The theme song for Slaughter was written and performed by Billy Preston, who at the time was enjoying a commercial breakthrough as a solo artist with his soul-funk instrumental hit "Outa-Space". When released as a single in the US in 1972, "Slaughter" peaked at number 50 on the Billboard Hot 100 and number 17 on Billboards R&B Singles chart. Preston's recording was later used by Quentin Tarantino in his 2009 film Inglourious Basterds. It also appears in Brian Helgeland's 2015 film Legend.

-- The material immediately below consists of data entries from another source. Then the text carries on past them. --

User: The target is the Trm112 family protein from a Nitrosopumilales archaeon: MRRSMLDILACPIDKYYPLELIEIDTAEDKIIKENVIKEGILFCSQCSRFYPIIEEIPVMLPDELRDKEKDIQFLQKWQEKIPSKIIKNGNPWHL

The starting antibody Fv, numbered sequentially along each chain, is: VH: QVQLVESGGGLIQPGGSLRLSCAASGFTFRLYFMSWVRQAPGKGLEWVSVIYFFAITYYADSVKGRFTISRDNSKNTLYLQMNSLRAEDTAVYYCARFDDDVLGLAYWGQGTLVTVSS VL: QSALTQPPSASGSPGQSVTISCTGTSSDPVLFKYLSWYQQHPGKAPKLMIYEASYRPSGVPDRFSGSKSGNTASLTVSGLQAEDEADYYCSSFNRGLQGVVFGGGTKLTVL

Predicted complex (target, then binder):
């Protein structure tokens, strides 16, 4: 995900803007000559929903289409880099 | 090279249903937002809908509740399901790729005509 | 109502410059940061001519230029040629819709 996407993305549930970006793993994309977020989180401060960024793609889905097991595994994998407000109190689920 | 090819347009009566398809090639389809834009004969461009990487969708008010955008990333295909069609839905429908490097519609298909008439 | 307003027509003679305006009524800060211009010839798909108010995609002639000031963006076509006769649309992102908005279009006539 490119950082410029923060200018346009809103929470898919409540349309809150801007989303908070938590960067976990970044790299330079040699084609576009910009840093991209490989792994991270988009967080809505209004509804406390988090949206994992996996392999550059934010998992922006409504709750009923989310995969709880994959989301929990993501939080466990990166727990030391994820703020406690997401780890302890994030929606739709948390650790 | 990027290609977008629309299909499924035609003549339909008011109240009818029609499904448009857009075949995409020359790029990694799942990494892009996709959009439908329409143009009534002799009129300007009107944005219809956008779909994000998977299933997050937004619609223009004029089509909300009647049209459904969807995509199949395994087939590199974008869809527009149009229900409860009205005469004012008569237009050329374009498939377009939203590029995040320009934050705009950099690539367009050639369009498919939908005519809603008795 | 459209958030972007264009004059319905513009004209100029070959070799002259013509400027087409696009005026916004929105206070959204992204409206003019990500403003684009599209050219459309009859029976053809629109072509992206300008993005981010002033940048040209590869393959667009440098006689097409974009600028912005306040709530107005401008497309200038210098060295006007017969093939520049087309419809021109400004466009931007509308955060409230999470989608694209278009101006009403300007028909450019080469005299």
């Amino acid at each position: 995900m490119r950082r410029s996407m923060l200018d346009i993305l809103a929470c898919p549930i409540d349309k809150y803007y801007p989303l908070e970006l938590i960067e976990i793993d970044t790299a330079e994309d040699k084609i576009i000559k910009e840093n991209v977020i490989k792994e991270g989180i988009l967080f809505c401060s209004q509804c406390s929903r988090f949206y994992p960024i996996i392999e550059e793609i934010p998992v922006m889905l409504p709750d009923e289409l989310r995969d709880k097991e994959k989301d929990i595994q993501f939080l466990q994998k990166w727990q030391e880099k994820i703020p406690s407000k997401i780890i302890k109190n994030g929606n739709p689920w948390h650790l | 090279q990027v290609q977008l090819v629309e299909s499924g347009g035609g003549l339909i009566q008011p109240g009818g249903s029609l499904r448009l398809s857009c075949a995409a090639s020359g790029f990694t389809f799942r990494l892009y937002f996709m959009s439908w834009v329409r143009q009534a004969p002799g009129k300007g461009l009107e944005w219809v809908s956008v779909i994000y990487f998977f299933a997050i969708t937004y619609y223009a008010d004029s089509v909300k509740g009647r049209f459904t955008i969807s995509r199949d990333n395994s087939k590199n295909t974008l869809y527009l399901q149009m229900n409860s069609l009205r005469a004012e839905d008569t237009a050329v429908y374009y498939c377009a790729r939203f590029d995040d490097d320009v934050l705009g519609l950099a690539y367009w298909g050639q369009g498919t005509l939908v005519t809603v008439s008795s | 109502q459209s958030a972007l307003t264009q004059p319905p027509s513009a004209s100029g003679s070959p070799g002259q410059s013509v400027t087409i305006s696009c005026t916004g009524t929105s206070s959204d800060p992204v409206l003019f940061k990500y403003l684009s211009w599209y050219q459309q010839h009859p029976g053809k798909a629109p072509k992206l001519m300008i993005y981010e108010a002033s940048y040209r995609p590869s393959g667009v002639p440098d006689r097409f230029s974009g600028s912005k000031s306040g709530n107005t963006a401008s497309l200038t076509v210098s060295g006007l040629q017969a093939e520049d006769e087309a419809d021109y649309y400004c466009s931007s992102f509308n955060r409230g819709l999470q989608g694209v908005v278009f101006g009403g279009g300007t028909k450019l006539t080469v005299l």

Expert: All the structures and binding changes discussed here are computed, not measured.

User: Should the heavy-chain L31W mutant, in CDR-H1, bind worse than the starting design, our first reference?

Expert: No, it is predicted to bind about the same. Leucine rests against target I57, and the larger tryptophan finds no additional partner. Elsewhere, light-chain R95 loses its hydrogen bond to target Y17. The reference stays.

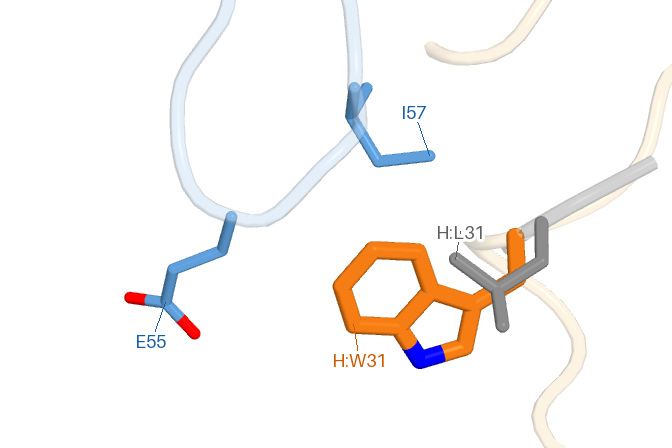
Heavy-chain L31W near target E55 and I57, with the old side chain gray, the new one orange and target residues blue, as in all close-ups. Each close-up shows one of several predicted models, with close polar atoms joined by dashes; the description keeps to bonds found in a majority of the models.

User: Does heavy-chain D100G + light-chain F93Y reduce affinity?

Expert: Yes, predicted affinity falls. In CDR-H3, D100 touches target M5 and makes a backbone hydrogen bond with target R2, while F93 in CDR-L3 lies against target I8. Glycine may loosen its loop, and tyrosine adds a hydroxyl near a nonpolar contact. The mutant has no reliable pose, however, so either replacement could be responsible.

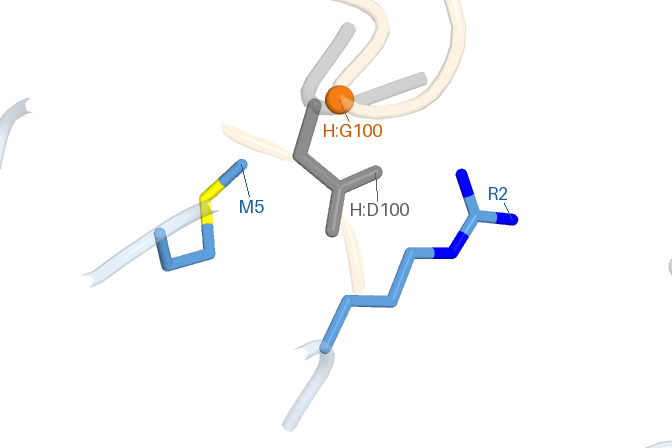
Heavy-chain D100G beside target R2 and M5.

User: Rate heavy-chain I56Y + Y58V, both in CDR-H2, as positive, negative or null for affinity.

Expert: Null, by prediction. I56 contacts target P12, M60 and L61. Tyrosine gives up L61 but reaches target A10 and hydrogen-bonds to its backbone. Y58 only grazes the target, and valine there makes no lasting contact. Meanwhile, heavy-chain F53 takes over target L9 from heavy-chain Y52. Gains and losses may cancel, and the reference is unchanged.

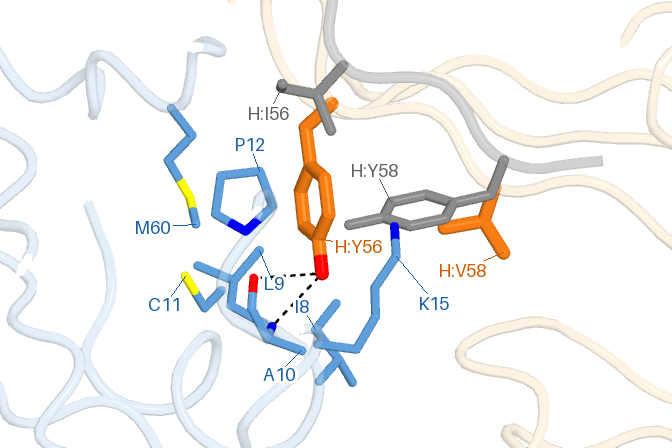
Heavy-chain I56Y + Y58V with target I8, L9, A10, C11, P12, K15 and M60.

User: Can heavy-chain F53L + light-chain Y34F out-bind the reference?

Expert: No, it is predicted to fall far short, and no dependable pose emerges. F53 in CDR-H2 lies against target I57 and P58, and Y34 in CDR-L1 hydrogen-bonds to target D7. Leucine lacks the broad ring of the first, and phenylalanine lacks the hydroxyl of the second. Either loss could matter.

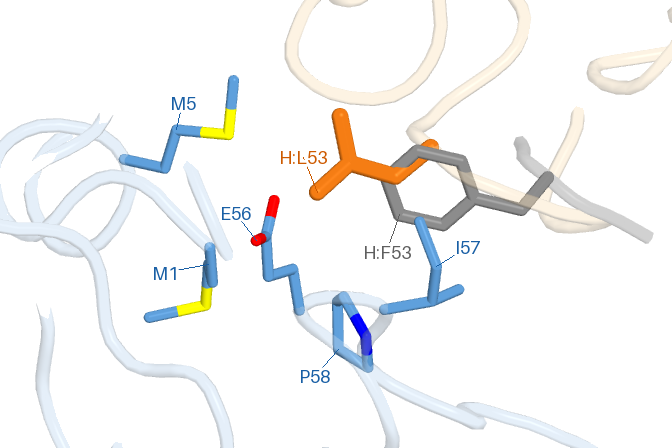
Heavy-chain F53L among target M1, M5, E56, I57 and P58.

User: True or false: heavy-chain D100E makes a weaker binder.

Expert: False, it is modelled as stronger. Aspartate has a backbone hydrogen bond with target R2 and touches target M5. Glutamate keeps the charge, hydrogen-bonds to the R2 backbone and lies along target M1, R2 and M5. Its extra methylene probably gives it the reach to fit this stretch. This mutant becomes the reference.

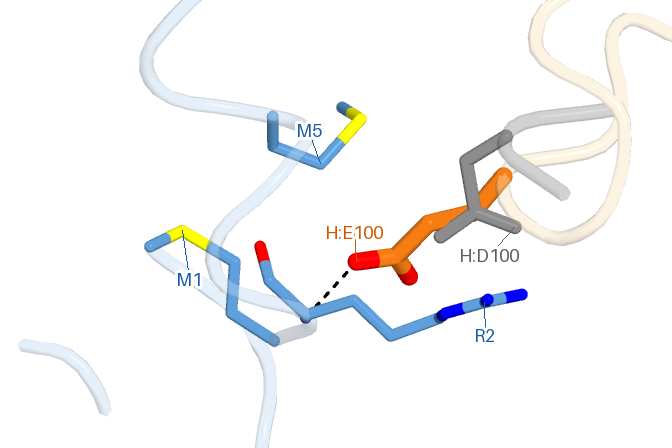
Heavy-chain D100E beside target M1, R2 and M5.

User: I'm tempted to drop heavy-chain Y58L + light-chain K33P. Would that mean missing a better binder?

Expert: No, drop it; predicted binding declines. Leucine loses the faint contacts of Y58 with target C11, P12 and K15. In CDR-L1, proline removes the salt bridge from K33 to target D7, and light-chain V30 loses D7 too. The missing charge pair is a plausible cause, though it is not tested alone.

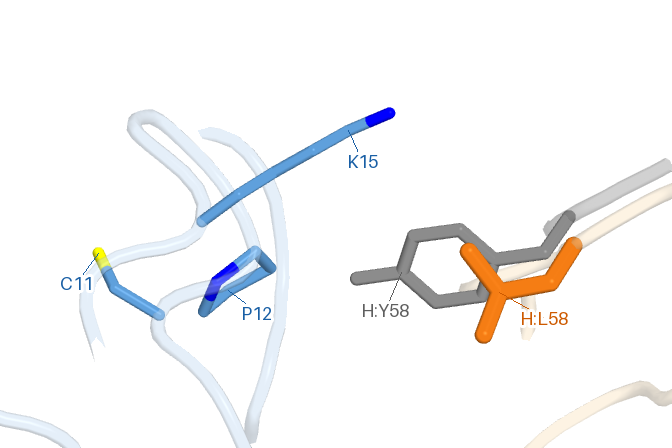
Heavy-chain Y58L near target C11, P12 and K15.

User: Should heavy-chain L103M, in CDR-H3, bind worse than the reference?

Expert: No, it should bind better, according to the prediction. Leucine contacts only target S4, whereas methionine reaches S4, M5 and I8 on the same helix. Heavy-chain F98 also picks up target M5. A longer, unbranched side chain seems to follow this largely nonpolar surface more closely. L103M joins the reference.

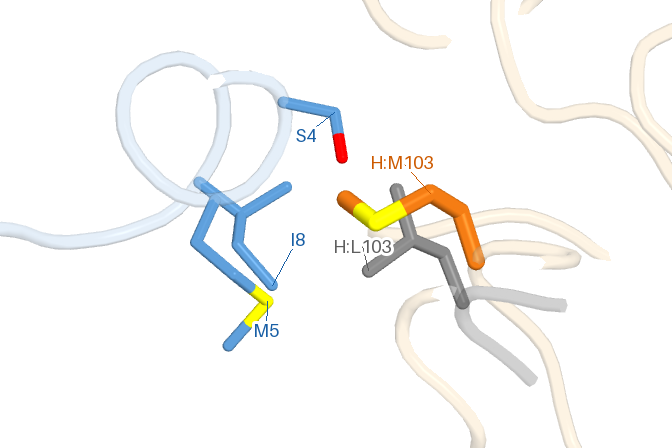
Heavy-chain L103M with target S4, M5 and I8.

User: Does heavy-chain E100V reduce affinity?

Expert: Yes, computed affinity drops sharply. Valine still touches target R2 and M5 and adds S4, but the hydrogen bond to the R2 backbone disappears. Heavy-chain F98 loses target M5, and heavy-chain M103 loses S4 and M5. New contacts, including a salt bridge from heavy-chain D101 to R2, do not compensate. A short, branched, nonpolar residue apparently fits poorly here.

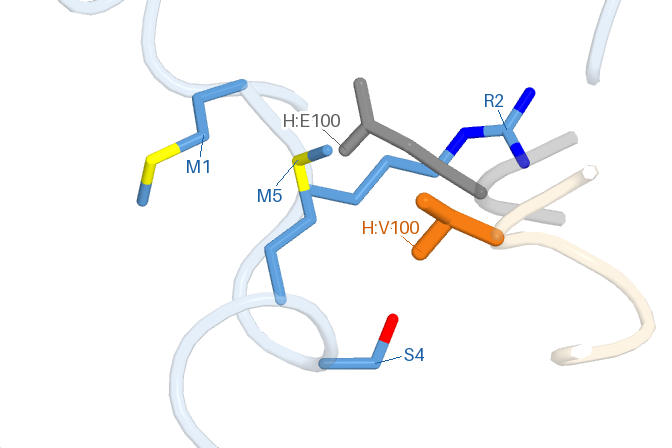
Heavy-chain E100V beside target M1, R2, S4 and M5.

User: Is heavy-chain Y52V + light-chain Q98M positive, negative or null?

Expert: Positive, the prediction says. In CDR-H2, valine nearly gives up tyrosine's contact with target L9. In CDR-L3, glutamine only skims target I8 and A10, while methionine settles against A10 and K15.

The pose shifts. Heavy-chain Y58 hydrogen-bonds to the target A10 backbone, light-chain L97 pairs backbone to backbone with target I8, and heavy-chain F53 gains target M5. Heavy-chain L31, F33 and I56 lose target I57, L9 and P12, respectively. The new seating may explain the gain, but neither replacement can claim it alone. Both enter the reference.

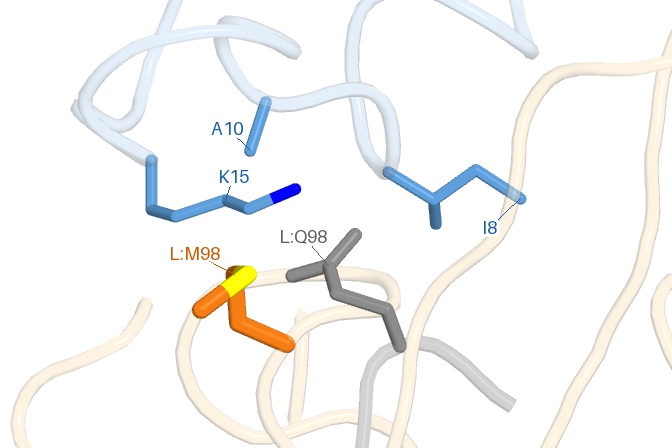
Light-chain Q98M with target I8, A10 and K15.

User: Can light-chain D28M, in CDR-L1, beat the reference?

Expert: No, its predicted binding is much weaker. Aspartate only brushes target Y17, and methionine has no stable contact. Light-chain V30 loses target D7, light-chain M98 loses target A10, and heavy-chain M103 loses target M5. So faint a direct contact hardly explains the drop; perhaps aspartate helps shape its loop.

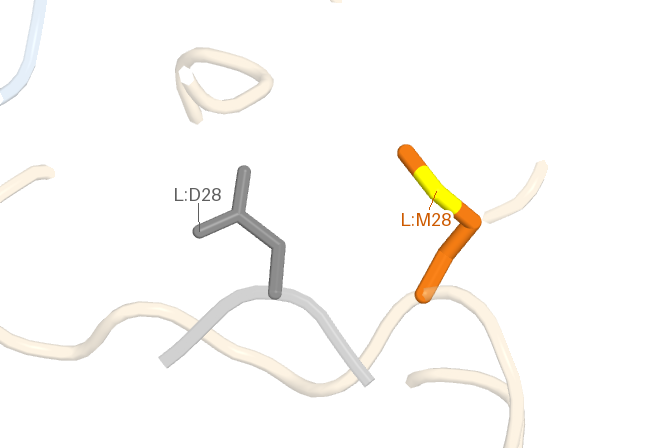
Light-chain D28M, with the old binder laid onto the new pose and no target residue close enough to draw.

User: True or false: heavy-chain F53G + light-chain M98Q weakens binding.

Despite the moderately successful theme song by Preston, a soundtrack for Slaughter was never released.

==Reception==
Variety called it, "an exploitable violent programmer" which "has some slick values, and Jack Starrett’s direction is long on action but short on convincing drama. Stella Stevens, naked and clothed, adds to the scenery. The American International release will appeal to the rough trade."

Kevin Thomas of the Los Angeles Times dubbed it " an especially tacky and cynical exercise in mindless violence... a lame brained cliche."

In a synopsis for AllMovie, Mark Deming stated, "Featuring a dynamic theme song by Billy Preston, Slaughter was a major box-office hit in 1972 and one of the most popular films of Jim Brown's screen career; it spawned a sequel, Slaughter's Big Rip-Off, which appeared in 1973."

In retrospective reviews, Todd Doogan of The Digital Bits noted the film's "dated set-ups, stiff acting and horrifying dialogue", but felt that Brown had "a lot of charm and charisma, and he's always interesting to watch. This is a guy that has the right walk, the right stare and the right sexual bravura to carry anything off." Doogan ultimately concluded that Slaughter "will please even the hardest fan of exploitation films."

==Home video==
Slaughter was released on DVD by MGM in the U.S. and Canada on January 9, 2001. It was released on Blu-ray on September 22, 2015 by Olive Films.